ふと見れば、他のお菓子部が作ったのであろうベリータルトがあちこちに出回っている。穂積も念願のブルーベリーを食べられてどことなくうれしそうだ。吹奏楽部の彼女も、まるで小動物のような可愛らしさでベリータルトを頬張っている。
「あ、じいじにも持っていかないと!」
「こ、このコロッケを作ったのは誰だ!? 先生、コロッケ大好きなんだ。今日の夕飯に持って帰ってもいい?」
「あ、それ私です。こないだ楠くんからもらったじゃがいもで作ってみました!」
あちこちでいろんな料理やお菓子が食べられている。誰もが笑い、誰もが楽しんでいる。
あの料理がおいしいとか、あのお菓子が素敵、だとか。お菓子部の何人かは早くもブルーベリーの使い方を考えているらしい。ジャムにしよう、いやいやスムージーにしようなどといった会話がちらほら聞こえてくる。

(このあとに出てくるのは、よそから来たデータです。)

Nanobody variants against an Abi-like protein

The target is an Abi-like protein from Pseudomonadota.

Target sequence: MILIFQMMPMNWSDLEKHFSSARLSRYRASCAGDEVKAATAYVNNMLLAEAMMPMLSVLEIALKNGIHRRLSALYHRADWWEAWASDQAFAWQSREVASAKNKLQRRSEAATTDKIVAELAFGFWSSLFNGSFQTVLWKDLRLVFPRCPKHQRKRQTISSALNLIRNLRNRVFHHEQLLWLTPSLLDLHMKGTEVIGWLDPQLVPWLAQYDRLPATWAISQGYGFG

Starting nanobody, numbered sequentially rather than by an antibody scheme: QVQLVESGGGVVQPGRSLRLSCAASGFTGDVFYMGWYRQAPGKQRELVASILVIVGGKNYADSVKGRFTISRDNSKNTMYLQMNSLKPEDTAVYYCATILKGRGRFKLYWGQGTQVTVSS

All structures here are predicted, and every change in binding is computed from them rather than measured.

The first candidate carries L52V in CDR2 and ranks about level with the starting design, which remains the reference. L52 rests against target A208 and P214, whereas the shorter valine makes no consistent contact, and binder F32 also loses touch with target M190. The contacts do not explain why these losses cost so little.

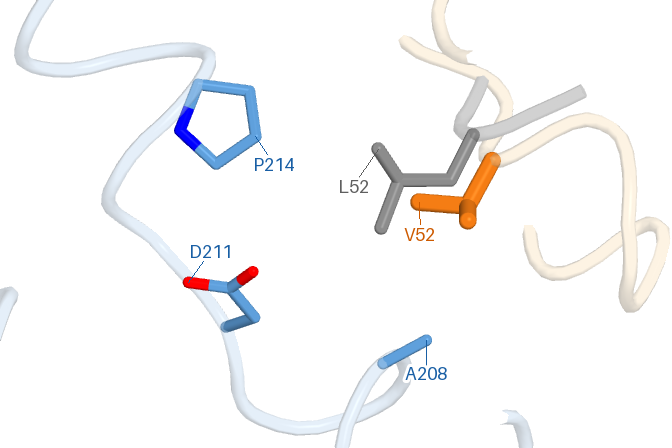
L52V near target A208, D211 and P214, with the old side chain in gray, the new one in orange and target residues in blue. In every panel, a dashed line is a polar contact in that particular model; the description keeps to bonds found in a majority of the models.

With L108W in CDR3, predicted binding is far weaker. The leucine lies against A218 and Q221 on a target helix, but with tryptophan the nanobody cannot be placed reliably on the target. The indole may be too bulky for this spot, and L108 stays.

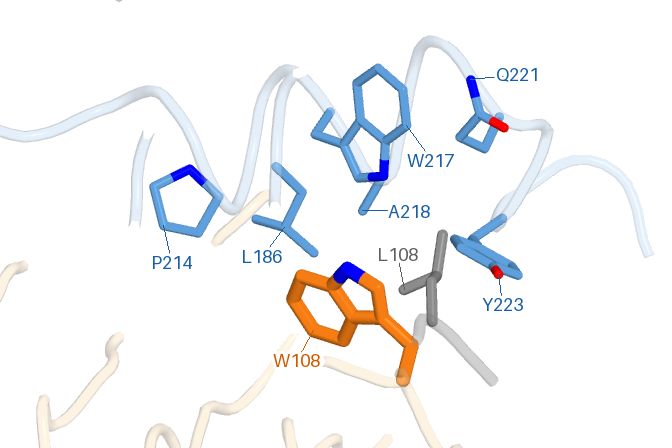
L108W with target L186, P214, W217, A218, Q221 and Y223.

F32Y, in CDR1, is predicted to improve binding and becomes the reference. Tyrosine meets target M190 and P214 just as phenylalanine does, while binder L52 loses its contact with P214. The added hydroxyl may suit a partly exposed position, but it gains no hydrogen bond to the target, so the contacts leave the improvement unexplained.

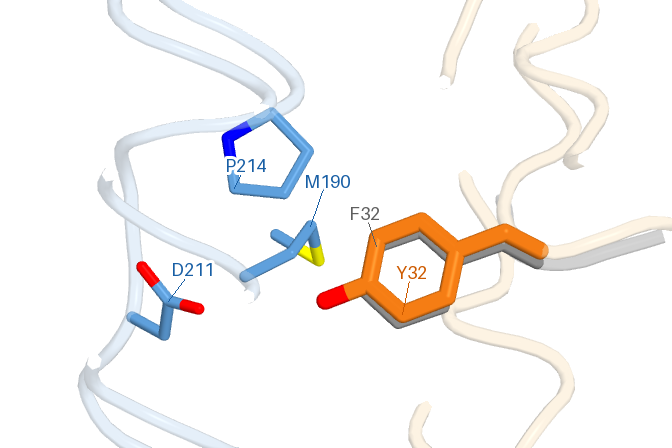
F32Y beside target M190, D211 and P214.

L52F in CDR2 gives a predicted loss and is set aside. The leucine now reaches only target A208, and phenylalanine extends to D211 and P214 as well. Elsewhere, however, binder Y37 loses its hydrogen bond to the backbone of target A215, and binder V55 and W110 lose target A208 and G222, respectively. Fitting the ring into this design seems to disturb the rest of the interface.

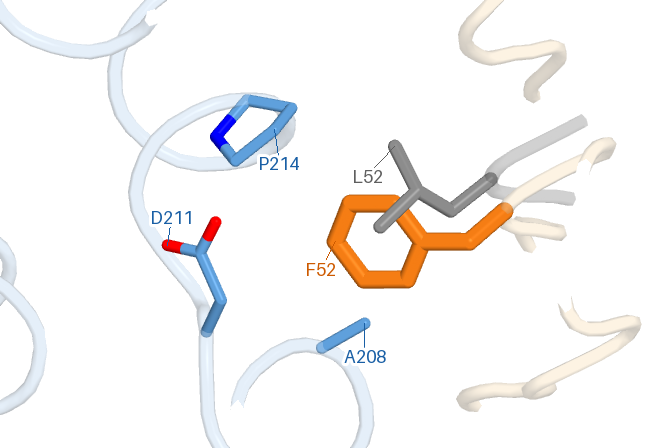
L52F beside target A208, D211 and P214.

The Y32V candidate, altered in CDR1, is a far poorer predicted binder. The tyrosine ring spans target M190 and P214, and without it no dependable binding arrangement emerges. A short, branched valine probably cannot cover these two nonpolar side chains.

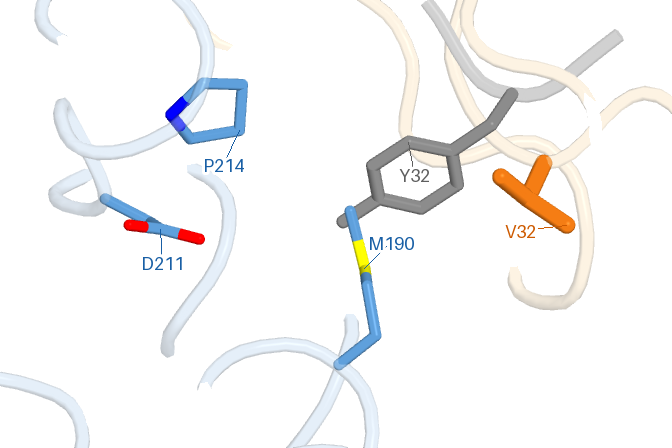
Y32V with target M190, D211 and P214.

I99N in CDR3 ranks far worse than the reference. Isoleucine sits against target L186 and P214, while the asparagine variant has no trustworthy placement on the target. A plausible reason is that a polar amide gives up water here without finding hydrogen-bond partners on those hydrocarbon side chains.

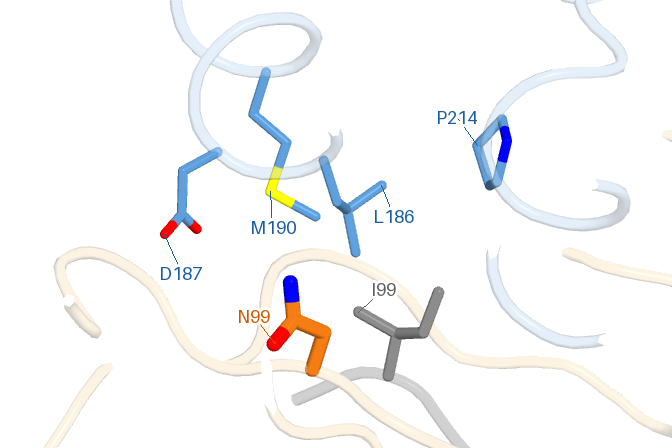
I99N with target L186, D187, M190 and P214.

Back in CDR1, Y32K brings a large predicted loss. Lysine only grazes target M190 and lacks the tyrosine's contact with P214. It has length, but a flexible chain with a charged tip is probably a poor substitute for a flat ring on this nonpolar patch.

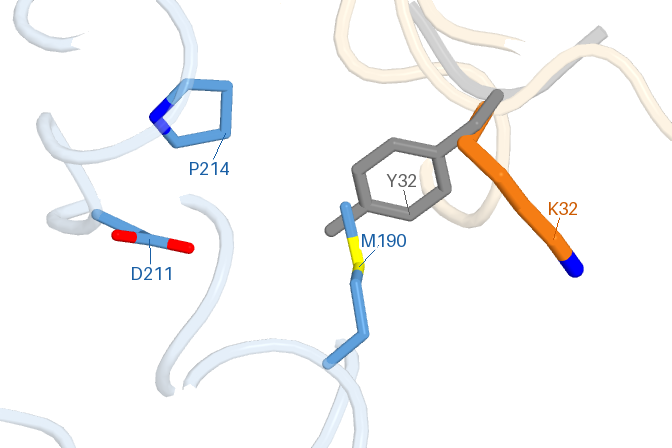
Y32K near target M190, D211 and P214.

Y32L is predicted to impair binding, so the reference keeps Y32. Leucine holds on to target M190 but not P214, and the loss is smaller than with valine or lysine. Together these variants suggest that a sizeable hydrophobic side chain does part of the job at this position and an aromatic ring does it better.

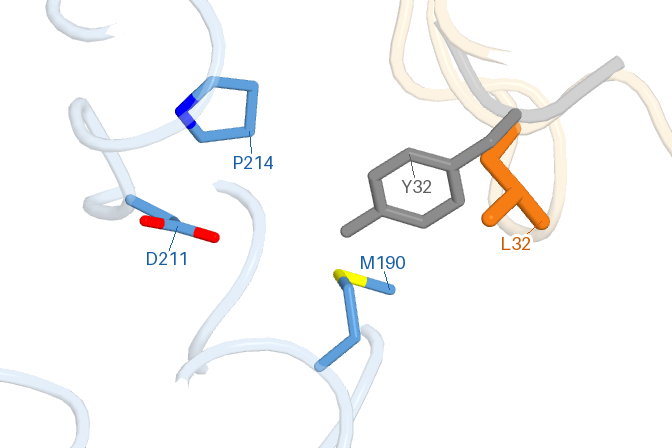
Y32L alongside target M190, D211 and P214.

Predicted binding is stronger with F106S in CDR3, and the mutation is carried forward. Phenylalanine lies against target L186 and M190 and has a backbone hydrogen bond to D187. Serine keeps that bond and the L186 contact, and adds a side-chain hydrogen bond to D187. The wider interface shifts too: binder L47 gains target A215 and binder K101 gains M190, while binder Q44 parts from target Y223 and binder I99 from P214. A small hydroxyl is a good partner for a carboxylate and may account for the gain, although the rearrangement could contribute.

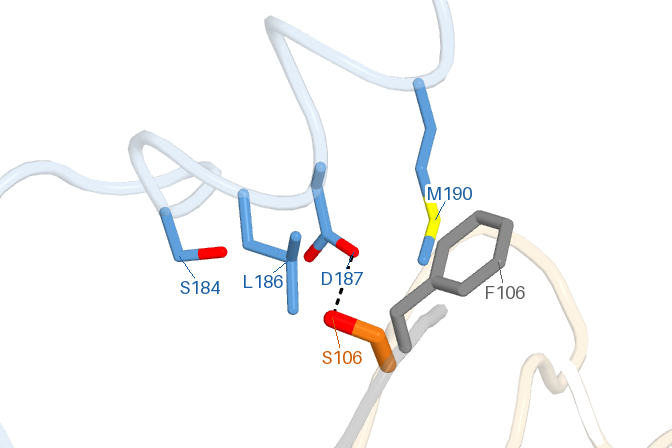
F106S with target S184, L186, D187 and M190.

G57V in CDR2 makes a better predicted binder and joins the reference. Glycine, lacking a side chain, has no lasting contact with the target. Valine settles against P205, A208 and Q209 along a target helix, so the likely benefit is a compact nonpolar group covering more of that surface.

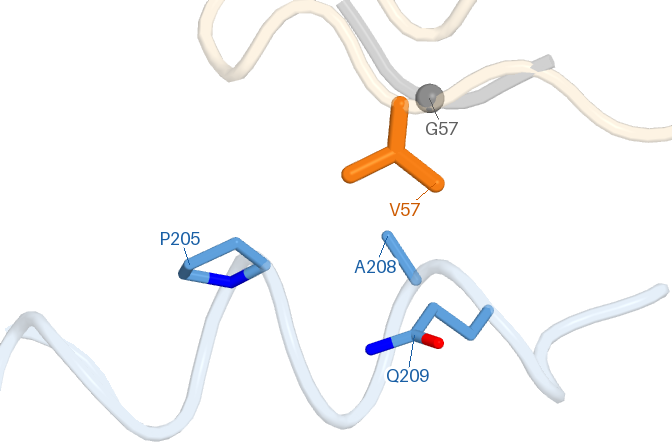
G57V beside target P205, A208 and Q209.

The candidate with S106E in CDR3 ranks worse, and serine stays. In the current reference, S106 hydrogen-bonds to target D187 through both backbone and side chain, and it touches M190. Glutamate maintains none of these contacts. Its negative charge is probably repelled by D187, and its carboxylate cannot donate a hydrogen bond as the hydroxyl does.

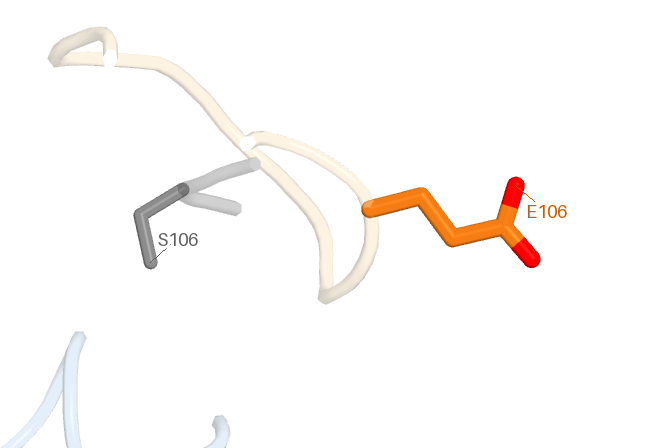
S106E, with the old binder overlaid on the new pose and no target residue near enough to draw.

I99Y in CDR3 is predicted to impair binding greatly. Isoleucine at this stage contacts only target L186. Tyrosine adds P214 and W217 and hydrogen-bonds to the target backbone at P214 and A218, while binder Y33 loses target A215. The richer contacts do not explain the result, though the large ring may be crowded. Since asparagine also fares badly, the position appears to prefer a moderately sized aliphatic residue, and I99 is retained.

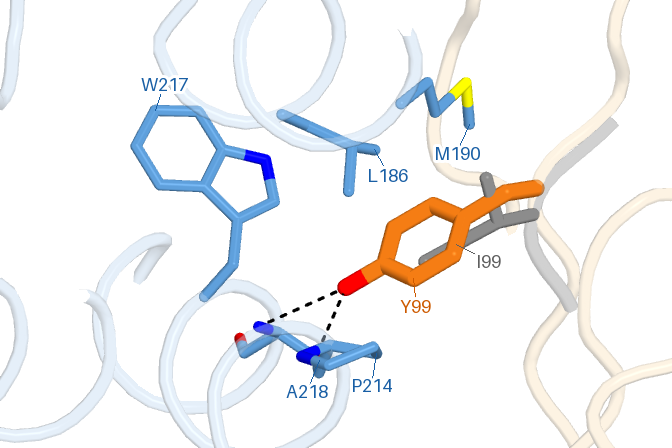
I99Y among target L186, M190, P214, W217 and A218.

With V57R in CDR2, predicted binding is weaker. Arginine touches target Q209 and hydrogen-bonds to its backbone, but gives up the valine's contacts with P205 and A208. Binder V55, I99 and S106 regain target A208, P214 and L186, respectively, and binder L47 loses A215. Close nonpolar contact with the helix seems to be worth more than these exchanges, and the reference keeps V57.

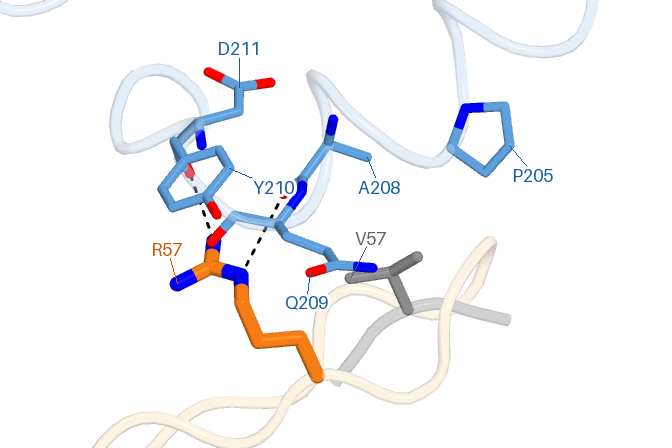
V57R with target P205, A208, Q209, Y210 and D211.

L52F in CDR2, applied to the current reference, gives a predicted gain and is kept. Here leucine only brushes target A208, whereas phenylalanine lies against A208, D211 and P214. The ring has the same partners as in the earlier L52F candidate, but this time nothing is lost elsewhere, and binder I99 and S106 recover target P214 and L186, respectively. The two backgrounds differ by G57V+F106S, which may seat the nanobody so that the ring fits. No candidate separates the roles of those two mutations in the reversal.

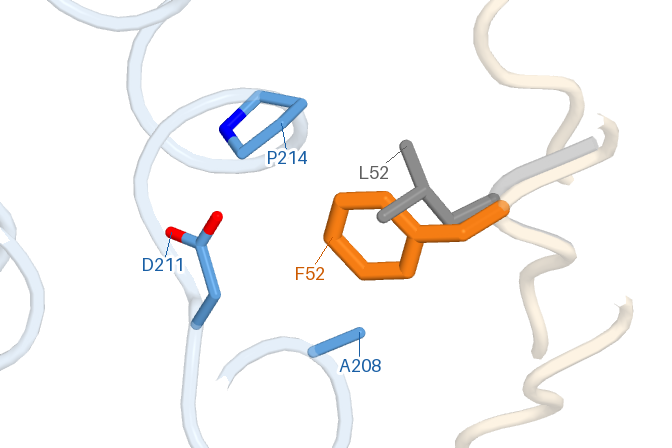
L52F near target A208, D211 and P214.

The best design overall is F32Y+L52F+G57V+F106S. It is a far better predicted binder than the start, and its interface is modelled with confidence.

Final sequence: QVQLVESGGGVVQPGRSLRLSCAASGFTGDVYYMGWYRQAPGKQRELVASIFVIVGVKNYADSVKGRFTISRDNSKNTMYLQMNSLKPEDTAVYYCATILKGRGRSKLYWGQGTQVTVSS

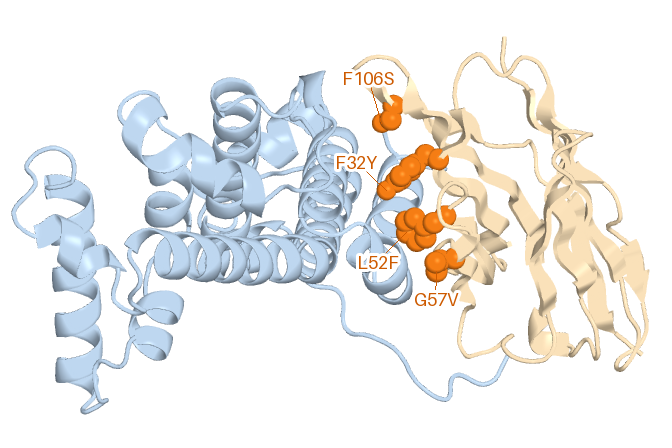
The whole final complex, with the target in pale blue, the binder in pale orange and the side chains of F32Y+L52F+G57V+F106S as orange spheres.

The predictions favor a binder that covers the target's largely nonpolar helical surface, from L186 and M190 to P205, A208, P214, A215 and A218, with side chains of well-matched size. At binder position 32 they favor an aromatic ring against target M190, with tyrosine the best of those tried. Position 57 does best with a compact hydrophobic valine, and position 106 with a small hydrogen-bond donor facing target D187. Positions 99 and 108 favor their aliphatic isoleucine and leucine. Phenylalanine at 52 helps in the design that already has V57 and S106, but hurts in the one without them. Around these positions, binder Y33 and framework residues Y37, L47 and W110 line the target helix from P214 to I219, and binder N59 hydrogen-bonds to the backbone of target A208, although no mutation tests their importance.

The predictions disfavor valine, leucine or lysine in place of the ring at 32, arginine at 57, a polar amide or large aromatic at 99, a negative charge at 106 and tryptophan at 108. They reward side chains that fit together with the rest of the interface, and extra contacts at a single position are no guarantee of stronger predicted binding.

そして、そんな喧騒のなか、調理室のあまり使われない黒板の前にいたおじいちゃんが、パンパンと手を叩いて宣言した。
「ほれほれ、楽しいのはわかるが勉強はちゃんとせんといかんねェ。……鉛筆をもっているのは楠だけじゃないか」
いつのまにやら、みんなが持っていた鉛筆はナイフやフォークになっていた。
20160406 文法、形式を含めた改稿。
必ずいるよね、試験前に鉛筆もたずにノートペラペラめくって高得点とるやつ。
あと英語苦手なんで途中の英文は文法的におかしいかもしれません。